Available data:

--*--

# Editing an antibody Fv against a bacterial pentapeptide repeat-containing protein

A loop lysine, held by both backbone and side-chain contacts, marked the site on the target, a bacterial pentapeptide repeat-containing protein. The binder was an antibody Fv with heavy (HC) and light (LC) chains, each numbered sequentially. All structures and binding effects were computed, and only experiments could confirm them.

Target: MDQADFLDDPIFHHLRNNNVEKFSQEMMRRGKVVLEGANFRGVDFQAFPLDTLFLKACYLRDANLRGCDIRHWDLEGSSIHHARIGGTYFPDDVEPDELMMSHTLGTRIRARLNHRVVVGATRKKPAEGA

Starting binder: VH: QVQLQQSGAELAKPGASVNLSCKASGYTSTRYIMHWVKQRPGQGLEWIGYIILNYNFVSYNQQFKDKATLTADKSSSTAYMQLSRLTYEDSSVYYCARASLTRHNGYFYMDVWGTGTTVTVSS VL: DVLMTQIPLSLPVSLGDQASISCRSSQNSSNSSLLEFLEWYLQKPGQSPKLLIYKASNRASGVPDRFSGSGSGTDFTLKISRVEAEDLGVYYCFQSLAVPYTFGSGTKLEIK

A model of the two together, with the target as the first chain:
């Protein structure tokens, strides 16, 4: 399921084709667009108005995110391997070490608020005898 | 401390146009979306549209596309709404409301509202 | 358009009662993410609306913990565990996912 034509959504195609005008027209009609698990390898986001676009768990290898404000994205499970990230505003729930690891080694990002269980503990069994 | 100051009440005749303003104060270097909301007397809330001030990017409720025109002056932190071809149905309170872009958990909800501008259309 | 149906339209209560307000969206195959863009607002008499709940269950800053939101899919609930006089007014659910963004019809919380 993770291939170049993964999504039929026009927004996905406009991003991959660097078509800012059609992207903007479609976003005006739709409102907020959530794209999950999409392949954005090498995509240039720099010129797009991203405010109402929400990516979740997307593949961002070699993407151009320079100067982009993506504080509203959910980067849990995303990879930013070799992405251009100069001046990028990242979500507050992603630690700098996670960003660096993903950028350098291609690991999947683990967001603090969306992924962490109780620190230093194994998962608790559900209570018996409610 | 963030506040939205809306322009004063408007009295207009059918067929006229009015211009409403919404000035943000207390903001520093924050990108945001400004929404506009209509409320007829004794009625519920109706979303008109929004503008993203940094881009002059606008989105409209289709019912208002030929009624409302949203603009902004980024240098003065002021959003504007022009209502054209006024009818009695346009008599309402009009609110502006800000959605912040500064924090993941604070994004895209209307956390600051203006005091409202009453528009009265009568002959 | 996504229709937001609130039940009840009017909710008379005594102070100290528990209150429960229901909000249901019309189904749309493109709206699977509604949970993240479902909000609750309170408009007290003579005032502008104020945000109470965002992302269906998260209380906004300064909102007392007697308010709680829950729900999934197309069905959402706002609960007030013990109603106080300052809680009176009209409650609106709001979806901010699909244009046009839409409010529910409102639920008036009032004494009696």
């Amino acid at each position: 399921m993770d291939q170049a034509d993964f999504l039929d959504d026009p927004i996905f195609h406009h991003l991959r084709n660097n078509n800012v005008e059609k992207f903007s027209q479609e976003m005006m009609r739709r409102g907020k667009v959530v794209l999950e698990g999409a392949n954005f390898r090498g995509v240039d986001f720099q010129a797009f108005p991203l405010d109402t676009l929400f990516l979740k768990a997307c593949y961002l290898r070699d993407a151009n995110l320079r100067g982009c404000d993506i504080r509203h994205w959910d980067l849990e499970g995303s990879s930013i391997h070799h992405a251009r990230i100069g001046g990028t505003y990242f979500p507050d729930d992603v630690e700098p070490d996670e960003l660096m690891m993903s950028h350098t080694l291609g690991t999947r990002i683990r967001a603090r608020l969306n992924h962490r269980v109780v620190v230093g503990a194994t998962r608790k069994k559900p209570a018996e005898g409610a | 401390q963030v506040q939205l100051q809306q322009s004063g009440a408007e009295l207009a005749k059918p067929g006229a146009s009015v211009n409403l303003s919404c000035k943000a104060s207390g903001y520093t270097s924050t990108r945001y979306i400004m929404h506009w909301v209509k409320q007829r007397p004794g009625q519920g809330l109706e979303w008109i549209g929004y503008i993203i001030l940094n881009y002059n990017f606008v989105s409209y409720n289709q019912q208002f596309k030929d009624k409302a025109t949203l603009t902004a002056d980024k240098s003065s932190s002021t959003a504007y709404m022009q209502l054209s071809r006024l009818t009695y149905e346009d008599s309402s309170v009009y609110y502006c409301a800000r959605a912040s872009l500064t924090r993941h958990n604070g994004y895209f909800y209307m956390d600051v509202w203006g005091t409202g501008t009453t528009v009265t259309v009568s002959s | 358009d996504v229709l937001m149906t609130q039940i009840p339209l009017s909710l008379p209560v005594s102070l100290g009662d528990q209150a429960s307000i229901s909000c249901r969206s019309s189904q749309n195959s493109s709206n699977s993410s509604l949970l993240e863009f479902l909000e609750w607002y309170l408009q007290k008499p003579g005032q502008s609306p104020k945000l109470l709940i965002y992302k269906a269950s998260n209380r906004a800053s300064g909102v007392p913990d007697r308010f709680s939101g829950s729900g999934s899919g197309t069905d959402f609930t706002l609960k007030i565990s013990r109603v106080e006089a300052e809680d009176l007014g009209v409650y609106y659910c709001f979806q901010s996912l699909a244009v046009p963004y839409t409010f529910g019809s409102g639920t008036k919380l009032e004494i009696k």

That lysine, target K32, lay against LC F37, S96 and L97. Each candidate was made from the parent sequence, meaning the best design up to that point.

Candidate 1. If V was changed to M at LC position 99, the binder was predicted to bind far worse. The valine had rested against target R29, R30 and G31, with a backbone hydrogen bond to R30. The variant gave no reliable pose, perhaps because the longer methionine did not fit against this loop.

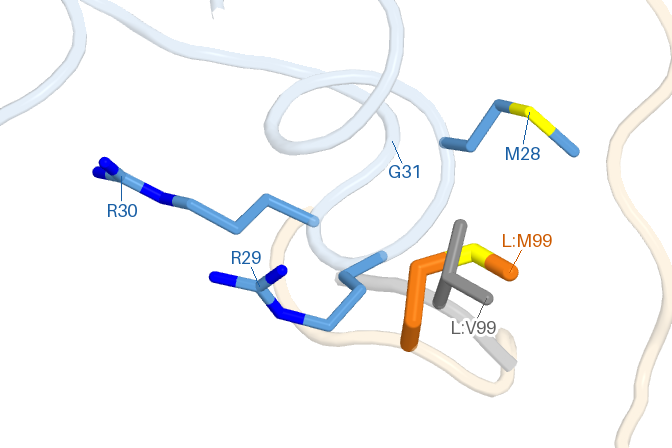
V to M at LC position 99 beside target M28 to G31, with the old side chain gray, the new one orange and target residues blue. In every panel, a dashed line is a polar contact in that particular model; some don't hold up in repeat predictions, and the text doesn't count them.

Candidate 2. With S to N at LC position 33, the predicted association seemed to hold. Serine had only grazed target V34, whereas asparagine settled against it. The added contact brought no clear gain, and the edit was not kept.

--*--

Problem:
Read the lines above. Gather those in which the string "that" is found.

Reply:
That lysine, target K32, lay against LC F37, S96 and L97. Each candidate was made from the parent sequence, meaning the best design up to that point.
V to M at LC position 99 beside target M28 to G31, with the old side chain gray, the new one orange and target residues blue. In every panel, a dashed line is a polar contact in that particular model; some don't hold up in repeat predictions, and the text doesn't count them.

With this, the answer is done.